What the Producers Guild Awards Mean for the Oscars

Ben Zauzmer, an applied math major at Harvard, uses only data — no personal hunches or opinions — to predict the Oscars. He has served as a columnist for The Hollywood Reporter, and his work has been featured in The Wall Street Journal, The Economist, and publications across the globe.

We officially have a race! If anyone was upset that Boyhood would run away with Best Picture without any excitement along the way, fear not! The Producers Guild, which threw a wrench into last year’s contest by awarding an unprecedented Best Picture tie, did it again this year by catapulting Birdman into first place.

This is no small matter — the PGAs have correctly picked the last seven Best Picture winners (if we count the tie). Their last miss came back in 2006, when The Departed won the Oscar over PGA champion Little Miss Sunshine.
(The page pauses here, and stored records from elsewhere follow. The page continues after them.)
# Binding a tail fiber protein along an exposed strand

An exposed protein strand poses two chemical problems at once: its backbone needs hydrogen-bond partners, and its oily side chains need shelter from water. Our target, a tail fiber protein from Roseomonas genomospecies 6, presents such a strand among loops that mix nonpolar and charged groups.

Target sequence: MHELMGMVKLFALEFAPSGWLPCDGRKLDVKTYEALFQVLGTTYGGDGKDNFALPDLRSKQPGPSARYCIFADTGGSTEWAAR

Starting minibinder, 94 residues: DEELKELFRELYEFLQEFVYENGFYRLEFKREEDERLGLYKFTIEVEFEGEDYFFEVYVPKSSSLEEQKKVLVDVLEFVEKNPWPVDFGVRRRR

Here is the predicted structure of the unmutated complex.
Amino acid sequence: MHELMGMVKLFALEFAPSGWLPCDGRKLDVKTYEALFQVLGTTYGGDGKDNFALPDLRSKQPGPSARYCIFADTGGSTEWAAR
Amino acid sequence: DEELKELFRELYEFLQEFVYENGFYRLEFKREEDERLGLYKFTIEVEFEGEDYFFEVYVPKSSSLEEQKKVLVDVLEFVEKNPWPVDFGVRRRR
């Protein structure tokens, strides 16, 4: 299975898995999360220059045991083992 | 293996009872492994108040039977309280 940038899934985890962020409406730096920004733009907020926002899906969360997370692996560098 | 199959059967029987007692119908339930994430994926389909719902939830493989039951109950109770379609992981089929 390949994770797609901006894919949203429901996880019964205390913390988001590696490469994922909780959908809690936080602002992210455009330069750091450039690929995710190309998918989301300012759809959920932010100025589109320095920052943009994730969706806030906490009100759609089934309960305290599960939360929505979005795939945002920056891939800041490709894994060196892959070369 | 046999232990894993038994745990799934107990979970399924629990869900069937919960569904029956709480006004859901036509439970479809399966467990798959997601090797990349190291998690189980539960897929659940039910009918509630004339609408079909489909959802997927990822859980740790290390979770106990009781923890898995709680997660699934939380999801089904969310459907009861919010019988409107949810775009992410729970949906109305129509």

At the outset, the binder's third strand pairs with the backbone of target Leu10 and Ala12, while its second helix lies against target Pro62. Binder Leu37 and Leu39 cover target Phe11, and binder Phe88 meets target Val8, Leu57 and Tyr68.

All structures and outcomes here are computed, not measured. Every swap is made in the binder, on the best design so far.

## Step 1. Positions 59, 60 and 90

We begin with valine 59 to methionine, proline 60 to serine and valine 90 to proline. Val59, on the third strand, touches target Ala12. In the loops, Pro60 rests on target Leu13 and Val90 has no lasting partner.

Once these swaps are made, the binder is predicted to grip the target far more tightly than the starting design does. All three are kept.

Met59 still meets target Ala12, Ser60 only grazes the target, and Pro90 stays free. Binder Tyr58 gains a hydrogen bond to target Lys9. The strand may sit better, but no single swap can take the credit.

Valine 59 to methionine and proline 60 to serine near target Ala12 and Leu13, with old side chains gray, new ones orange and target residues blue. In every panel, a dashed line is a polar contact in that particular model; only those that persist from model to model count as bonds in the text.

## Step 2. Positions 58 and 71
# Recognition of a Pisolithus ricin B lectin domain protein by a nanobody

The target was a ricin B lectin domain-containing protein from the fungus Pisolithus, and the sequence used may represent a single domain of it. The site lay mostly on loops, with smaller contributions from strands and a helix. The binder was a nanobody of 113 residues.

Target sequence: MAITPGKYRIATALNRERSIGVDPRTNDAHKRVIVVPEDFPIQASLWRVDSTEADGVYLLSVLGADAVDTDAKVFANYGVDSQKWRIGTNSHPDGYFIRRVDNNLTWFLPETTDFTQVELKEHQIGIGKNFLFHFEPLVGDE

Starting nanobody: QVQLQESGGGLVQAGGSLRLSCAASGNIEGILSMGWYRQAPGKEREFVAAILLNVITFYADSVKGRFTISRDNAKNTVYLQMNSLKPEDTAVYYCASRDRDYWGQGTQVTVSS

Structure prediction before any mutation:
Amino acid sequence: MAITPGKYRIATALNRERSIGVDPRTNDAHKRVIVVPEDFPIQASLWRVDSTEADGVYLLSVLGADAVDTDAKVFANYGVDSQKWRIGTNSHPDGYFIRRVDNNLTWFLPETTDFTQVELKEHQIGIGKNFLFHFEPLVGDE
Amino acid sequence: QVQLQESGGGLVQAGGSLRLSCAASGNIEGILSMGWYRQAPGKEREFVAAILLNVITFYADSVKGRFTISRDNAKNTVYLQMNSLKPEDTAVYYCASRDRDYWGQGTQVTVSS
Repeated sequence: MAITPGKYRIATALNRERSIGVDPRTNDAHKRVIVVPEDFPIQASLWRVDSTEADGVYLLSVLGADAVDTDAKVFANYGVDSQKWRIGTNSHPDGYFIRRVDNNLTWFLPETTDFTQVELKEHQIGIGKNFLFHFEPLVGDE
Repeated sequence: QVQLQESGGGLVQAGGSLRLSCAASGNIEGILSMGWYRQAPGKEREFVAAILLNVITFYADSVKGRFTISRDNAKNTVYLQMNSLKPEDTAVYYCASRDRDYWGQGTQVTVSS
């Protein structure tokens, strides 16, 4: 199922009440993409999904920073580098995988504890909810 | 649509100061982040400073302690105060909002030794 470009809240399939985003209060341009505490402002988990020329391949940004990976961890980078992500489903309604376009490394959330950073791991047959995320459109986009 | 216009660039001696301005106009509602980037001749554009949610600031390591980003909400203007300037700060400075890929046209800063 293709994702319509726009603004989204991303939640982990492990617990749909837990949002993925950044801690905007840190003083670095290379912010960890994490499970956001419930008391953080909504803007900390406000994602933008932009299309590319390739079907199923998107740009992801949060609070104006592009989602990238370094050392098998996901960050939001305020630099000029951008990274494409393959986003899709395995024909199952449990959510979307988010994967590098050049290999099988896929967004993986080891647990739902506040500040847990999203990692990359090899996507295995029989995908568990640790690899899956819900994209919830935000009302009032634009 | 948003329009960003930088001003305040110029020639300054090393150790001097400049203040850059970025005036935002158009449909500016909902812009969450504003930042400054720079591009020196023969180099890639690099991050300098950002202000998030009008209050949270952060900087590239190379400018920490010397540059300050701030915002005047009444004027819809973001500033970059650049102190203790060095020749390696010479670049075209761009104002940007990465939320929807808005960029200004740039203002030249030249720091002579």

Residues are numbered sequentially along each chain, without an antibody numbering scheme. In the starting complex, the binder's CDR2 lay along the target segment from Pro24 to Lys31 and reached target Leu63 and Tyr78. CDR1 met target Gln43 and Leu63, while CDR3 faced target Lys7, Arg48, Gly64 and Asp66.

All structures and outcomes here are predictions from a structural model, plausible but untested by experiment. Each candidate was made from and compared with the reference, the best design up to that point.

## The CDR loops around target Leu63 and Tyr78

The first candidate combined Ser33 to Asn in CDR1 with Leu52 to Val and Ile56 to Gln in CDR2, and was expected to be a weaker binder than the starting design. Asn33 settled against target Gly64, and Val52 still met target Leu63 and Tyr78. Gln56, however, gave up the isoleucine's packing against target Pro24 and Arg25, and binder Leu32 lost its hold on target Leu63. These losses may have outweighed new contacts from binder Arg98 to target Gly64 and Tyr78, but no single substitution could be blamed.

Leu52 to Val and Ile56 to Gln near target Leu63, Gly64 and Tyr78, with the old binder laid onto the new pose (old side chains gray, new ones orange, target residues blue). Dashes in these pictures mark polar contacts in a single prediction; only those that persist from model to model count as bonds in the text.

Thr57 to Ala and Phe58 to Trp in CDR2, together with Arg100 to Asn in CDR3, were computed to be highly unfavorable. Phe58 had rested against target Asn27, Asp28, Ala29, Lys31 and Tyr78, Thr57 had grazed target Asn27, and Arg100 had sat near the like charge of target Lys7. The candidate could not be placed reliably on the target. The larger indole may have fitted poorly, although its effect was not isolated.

The correlation is even stronger: For instance, Braveheart (1995) is the only Best Picture winner in the 25-year history of the PGAs to not receive a PGA nomination. The only film hoping to repeat that feat this year is Selma. On the flip side, every single PGA winner has earned an Oscar nomination for Best Picture. Overall, 73 percent of PGA winners end up taking home the big prize a month later.

But if you’re hoping for a roadmap to success for Boyhood, that 2006 race provides a good model. Even though Little Miss Sunshine also won the SAG and The Queen won the BAFTA, The Departed earned a DGA win en route to victory at the Academy Awards. Boyhood (or The Grand Budapest Hotel, The Imitation Game, or any of the other contenders) would need a similar split to be the statistical frontrunner heading into the season’s final and most important awards show.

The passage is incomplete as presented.